C'est une journée tremblante, baignée de lumière lactée, perdue dans les brumes. Dès le réveil, elle l'a senti. L'odeur de l'air, le frisottis de ses cheveux, son envie de rester sous la couette.
Dès le réveil, elle a pris des contremesures. Les coups de brosse, les sortilèges. Pour la brillance. La luminosité. Pour la lucidité, le café. Les vêtements? Impeccables. Le parfum, vert et hespéridé, pour la tenir éveillée. Le jus de fruit, le porridge, les lunettes bien propres et des conversations vives, sans queues, sans têtes, surtout sans importance. Pour contrer la brume. Pour rester éveillée, ne pas la laisser grignoter son énergie, ou affadir son humeur.

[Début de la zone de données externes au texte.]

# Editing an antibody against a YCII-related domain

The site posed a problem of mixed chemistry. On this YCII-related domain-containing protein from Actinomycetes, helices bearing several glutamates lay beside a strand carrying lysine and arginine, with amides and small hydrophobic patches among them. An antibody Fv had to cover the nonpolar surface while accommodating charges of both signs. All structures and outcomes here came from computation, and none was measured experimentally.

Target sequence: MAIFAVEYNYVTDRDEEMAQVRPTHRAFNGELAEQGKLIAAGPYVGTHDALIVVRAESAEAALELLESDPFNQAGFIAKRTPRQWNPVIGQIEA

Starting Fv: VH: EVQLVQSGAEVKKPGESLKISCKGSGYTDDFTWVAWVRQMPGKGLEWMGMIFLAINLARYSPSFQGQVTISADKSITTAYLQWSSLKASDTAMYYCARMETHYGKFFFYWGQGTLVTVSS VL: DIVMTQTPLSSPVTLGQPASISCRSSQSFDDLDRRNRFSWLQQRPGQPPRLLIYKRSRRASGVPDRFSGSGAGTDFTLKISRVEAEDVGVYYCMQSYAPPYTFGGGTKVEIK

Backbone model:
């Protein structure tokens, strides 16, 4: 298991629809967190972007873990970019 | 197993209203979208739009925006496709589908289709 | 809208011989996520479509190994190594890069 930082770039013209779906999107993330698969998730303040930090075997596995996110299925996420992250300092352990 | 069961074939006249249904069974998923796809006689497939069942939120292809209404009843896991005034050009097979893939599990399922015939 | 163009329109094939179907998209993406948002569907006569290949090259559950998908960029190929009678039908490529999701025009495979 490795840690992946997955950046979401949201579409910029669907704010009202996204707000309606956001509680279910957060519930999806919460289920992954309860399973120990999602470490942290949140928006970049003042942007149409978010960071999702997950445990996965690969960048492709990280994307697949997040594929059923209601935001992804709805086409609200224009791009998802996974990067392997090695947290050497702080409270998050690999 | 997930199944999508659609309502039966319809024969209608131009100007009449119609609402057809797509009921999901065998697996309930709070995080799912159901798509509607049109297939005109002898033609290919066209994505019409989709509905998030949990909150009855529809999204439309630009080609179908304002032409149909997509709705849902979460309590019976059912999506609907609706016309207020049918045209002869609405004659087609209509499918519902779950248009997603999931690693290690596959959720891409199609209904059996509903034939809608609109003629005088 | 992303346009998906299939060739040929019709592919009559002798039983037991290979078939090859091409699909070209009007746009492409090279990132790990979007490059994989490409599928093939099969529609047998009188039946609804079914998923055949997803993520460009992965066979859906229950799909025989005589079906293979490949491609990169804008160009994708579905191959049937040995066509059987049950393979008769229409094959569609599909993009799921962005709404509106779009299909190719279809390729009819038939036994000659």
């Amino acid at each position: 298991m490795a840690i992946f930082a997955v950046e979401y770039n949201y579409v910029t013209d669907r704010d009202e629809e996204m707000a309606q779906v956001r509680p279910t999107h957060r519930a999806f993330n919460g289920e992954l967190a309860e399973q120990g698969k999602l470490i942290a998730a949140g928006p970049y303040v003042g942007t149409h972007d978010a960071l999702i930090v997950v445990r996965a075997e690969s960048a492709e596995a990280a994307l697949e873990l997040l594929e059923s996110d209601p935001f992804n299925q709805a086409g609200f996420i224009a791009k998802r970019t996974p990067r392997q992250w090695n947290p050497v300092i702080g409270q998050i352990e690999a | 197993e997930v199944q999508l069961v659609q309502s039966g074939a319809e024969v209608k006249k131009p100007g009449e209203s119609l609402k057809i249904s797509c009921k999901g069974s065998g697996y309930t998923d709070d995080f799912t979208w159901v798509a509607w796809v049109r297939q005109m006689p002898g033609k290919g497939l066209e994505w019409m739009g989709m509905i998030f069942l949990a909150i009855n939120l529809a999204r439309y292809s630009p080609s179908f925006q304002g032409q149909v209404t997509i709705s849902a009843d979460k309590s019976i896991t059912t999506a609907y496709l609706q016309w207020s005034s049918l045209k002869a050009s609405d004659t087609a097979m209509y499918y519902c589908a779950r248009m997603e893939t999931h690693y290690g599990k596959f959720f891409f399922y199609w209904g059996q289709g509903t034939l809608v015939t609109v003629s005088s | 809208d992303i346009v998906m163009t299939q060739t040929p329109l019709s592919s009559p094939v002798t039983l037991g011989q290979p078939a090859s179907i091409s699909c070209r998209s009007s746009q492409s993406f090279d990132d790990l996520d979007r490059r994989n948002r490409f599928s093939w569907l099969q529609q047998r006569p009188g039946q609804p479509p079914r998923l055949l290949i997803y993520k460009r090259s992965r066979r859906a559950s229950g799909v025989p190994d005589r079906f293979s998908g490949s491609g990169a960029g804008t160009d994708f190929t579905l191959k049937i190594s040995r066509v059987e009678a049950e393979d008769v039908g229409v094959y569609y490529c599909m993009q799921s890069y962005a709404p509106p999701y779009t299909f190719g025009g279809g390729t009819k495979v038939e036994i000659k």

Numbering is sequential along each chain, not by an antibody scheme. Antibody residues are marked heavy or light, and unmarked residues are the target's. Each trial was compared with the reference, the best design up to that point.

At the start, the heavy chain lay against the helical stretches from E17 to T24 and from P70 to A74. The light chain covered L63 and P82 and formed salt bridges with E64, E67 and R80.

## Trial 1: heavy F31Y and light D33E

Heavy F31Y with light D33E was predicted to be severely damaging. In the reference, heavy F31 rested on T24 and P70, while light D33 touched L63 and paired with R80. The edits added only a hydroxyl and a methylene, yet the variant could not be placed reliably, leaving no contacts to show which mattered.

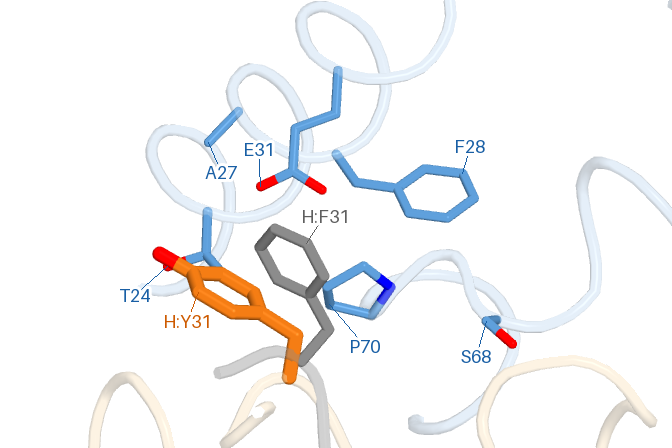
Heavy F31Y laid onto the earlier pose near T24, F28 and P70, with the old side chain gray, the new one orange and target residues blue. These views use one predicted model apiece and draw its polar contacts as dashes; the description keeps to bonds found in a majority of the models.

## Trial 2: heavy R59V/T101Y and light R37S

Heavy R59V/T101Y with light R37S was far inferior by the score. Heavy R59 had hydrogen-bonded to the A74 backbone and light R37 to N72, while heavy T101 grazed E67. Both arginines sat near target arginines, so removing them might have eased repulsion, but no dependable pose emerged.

Et puis... une barre de chocolat dans la poche, pour craquer sous la dent, exploser sur les papilles, si jamais un peu de bleu-gris se glissait dans ses pensées tâchées d'écarlate.
Car c'est une journée tremblante de brumes argent, déchirée de foudres rouges. Un paysage étrange. Trainées sanglantes sur ciel plombé. Elle a avalé une potion contre la douleur. La magie à ses limites. Elle les montre une fois par mois.
Elle mangerait bien un peu de chocolat, la blonde serpentarde, mais elle préfère attendre... plus tard, peut-être. A midi. Là...
Elle échappe au couloir, s'engouffre dans les toilettes des filles, les yeux et les mains dans son sac en bandoulière, déjà. Percute une silhouette immobile. Grimace en se massant l'épaule, en se retournant. Dans le reflet, elle croise le regard d'une serdaigle, et sa voix acide, ses mots rugueux l'agressent de plein fouet. Elle n'est pas d'humeur. Ni à l'ignorer, ni à trouver une répartie cinglante. Elle jette un peu de venin, instinctivement. Sans fioritures, sans quatre chemins...
« Oh... tu essayais de te refaire une beauté et je t'ai bousculée ? Désolée, vraiment...mais tu sais... ce n'est pas la peine... »
Elle a un petit sourire de carnivore, un petit étirement des lèvres, aigu, instinctif, un haussement d'épaules moqueur, avant de s'enfermer dans une cabine et de l'insonoriser.
Elle roule à l'instinct, Austreberthe, avec ses barrières, son armure et ses hallebardes, qu'elle a appris à construire, porter et manier dans sa maison, dans son passé. Elle a oublié de les polir, de les faire bien étinceler, aujourd'hui, mais elles ont vu d'autres combats, elles connaissent leur partition dans la symphonie grinçante des agressions.
Lorsqu'elle termine, lève le sort et va se laver les mains au lavabo, à sa surprise, la bleu et bronze est encore là. Elle hausse un sourcil, sans un mot, puis la nie, les mains plongées sous le filet d'eau tiède, se les savonnant.